◆ Task to carry out:
Beneath this task are records; print exactly the stretch of them from the line with "Designer: Likely better" through the line with "Interviewer: Does D11S/E73Q/F74I/L77K", both ends included.

◆ Extracted data:

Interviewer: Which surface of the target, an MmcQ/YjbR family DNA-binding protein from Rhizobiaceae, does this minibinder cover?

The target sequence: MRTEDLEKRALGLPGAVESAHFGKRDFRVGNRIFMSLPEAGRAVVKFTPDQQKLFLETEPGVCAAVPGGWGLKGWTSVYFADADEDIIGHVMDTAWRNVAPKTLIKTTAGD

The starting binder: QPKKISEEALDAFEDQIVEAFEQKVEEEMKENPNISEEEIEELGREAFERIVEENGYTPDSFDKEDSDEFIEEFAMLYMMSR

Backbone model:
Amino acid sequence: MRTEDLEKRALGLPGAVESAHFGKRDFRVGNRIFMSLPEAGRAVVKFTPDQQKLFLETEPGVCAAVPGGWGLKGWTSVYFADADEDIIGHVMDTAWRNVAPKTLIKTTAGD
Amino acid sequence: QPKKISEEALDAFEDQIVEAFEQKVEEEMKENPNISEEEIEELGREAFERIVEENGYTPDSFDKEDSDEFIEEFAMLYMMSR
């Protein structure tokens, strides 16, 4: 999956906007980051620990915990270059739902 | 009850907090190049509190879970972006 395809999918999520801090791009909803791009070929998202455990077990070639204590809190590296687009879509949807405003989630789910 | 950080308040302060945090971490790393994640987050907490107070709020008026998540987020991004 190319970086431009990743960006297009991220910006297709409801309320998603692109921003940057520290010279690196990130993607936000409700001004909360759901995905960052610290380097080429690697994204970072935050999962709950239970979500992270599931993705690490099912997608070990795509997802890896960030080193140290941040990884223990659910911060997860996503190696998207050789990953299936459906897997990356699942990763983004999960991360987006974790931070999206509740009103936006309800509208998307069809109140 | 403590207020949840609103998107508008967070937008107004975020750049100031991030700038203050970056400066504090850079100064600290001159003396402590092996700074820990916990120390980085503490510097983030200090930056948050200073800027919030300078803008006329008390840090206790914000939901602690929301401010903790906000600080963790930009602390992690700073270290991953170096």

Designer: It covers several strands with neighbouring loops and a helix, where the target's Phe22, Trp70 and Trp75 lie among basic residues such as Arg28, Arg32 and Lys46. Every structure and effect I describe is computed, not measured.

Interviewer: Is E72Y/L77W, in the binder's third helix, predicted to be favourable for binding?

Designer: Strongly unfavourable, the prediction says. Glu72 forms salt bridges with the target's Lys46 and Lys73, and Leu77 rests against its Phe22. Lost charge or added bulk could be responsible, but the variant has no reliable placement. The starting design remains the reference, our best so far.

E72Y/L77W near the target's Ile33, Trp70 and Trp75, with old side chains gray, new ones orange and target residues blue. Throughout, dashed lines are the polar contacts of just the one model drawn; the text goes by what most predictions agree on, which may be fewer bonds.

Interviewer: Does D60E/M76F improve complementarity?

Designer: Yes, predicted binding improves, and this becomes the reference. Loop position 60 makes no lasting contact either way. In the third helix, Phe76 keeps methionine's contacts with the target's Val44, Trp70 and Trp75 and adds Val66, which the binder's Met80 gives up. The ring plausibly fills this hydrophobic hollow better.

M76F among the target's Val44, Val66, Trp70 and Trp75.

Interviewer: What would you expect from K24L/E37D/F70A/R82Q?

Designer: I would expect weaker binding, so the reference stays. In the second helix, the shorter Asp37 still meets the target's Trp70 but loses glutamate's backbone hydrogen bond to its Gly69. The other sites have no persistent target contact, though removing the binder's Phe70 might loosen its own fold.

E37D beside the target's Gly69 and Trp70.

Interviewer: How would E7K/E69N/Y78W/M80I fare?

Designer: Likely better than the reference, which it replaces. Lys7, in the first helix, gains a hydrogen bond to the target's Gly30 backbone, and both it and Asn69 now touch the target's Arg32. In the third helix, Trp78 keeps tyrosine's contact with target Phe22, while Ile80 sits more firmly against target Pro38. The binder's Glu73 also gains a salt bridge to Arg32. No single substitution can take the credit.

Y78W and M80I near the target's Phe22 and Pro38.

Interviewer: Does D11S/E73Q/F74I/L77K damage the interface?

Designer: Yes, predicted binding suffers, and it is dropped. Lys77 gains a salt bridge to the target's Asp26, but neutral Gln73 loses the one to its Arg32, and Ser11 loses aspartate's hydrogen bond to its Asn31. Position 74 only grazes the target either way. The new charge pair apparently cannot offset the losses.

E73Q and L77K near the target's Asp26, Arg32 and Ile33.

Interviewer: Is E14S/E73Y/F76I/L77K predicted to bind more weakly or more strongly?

* * *

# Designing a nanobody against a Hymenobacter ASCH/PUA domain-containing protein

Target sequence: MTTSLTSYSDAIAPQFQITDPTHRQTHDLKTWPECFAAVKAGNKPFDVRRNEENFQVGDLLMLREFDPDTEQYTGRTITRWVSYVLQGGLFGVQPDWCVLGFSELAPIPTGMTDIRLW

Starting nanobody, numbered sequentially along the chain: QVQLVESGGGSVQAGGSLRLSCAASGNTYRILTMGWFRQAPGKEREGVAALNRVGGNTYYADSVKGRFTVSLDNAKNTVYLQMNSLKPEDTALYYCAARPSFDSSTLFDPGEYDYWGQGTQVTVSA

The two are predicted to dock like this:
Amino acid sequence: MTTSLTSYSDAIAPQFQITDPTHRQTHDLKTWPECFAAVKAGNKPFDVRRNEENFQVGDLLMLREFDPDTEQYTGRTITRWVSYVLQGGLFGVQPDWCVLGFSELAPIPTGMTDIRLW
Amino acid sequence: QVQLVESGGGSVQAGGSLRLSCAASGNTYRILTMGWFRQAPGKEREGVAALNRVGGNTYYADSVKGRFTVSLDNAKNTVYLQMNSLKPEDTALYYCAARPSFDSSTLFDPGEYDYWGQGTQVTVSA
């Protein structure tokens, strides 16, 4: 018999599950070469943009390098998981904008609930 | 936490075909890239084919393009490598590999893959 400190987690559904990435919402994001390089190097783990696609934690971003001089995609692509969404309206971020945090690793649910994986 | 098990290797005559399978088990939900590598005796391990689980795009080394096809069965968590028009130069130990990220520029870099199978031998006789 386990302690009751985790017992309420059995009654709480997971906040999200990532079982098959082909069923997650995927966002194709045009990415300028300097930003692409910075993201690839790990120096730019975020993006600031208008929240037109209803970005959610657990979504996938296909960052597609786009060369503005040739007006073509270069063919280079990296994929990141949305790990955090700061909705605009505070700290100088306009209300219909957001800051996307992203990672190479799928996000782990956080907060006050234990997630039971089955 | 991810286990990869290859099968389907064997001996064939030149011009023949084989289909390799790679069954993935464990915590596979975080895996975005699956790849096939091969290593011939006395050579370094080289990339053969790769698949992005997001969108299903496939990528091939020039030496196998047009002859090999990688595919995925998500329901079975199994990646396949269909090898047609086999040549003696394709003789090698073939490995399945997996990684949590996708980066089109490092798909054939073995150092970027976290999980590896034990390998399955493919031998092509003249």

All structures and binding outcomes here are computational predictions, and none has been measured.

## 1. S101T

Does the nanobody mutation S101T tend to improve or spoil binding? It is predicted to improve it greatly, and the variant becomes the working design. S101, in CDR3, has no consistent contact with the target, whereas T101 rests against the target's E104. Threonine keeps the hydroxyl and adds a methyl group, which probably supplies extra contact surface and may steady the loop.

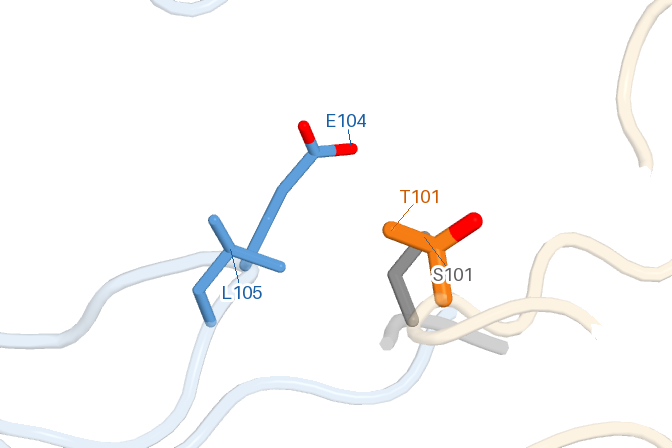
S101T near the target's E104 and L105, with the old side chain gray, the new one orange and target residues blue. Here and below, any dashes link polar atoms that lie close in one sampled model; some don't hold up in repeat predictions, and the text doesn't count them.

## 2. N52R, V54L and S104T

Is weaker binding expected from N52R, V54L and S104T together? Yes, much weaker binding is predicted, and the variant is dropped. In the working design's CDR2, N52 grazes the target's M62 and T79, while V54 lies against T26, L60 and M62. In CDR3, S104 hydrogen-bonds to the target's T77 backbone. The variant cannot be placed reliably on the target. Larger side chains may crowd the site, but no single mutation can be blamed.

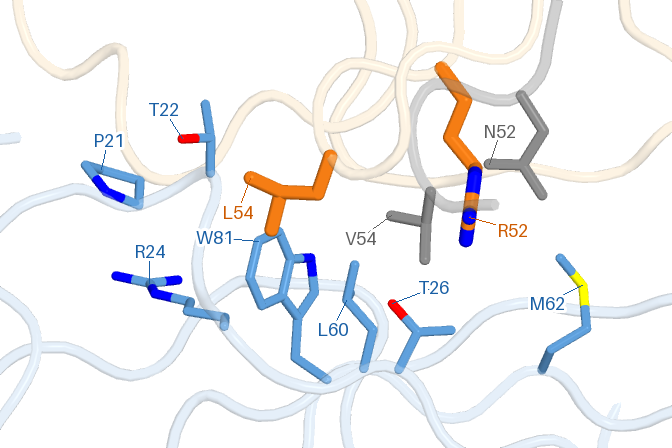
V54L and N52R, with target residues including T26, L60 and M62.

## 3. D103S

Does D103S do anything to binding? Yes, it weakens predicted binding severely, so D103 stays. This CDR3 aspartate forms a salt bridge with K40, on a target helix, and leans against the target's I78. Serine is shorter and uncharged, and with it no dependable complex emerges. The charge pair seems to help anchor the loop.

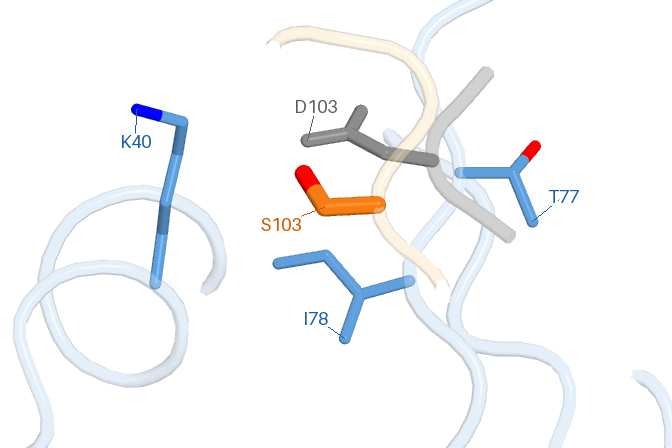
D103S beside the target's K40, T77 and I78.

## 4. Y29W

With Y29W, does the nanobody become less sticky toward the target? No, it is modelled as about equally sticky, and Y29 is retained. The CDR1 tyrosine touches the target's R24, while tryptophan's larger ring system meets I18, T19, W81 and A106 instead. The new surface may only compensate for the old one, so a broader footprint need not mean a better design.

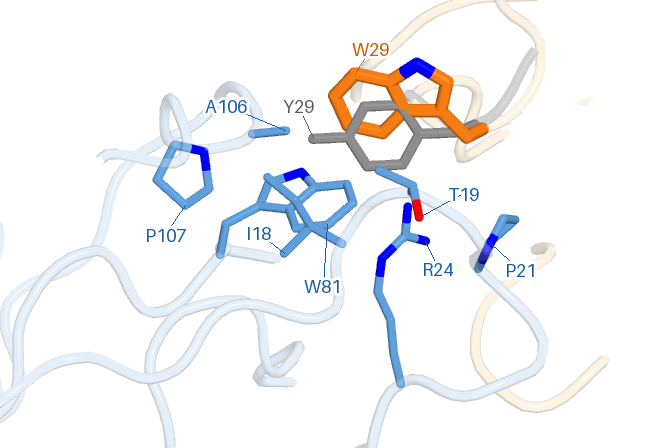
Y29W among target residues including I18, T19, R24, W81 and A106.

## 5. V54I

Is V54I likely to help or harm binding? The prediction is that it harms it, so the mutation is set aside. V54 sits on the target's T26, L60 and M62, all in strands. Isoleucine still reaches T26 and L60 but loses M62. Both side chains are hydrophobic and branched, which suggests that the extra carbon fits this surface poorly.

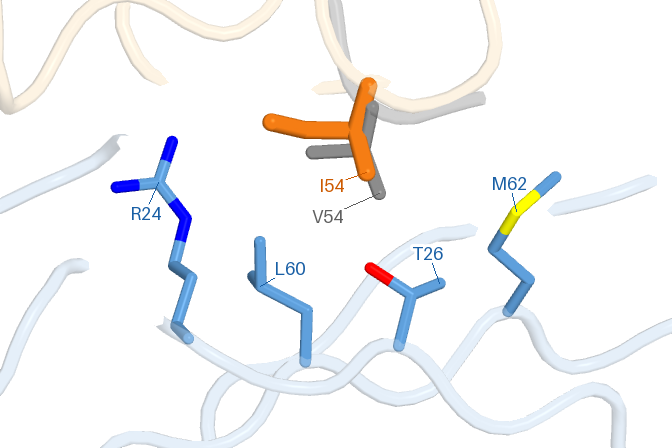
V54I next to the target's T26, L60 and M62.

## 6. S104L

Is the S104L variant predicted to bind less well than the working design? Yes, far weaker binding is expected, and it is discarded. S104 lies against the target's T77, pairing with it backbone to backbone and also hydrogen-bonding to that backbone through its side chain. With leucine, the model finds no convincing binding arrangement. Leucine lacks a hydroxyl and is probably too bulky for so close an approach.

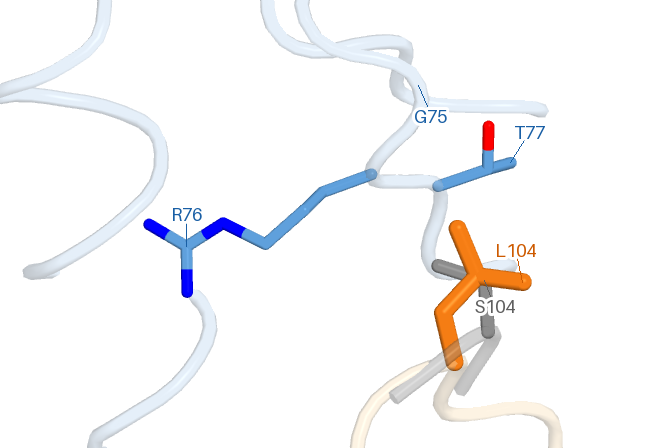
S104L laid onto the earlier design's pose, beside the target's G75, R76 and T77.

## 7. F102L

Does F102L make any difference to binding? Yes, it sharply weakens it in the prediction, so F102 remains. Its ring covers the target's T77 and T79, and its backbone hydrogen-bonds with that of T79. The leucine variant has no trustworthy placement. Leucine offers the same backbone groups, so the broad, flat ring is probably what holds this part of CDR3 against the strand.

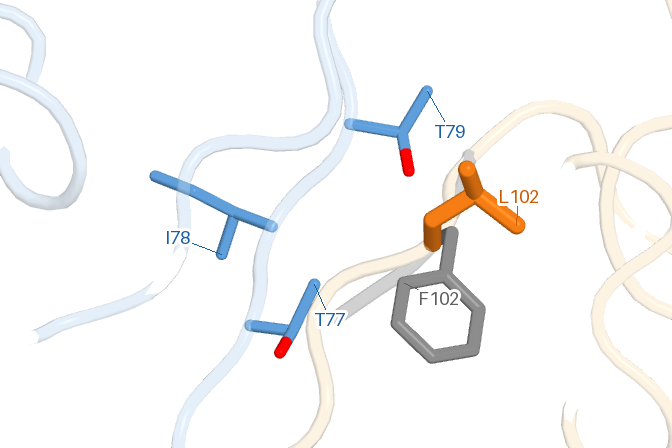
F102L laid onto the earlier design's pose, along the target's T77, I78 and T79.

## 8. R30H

◆ Response area:
Designer: Likely better than the reference, which it replaces. Lys7, in the first helix, gains a hydrogen bond to the target's Gly30 backbone, and both it and Asn69 now touch the target's Arg32. In the third helix, Trp78 keeps tyrosine's contact with target Phe22, while Ile80 sits more firmly against target Pro38. The binder's Glu73 also gains a salt bridge to Arg32. No single substitution can take the credit.

Y78W and M80I near the target's Phe22 and Pro38.

Interviewer: Does D11S/E73Q/F74I/L77K damage the interface?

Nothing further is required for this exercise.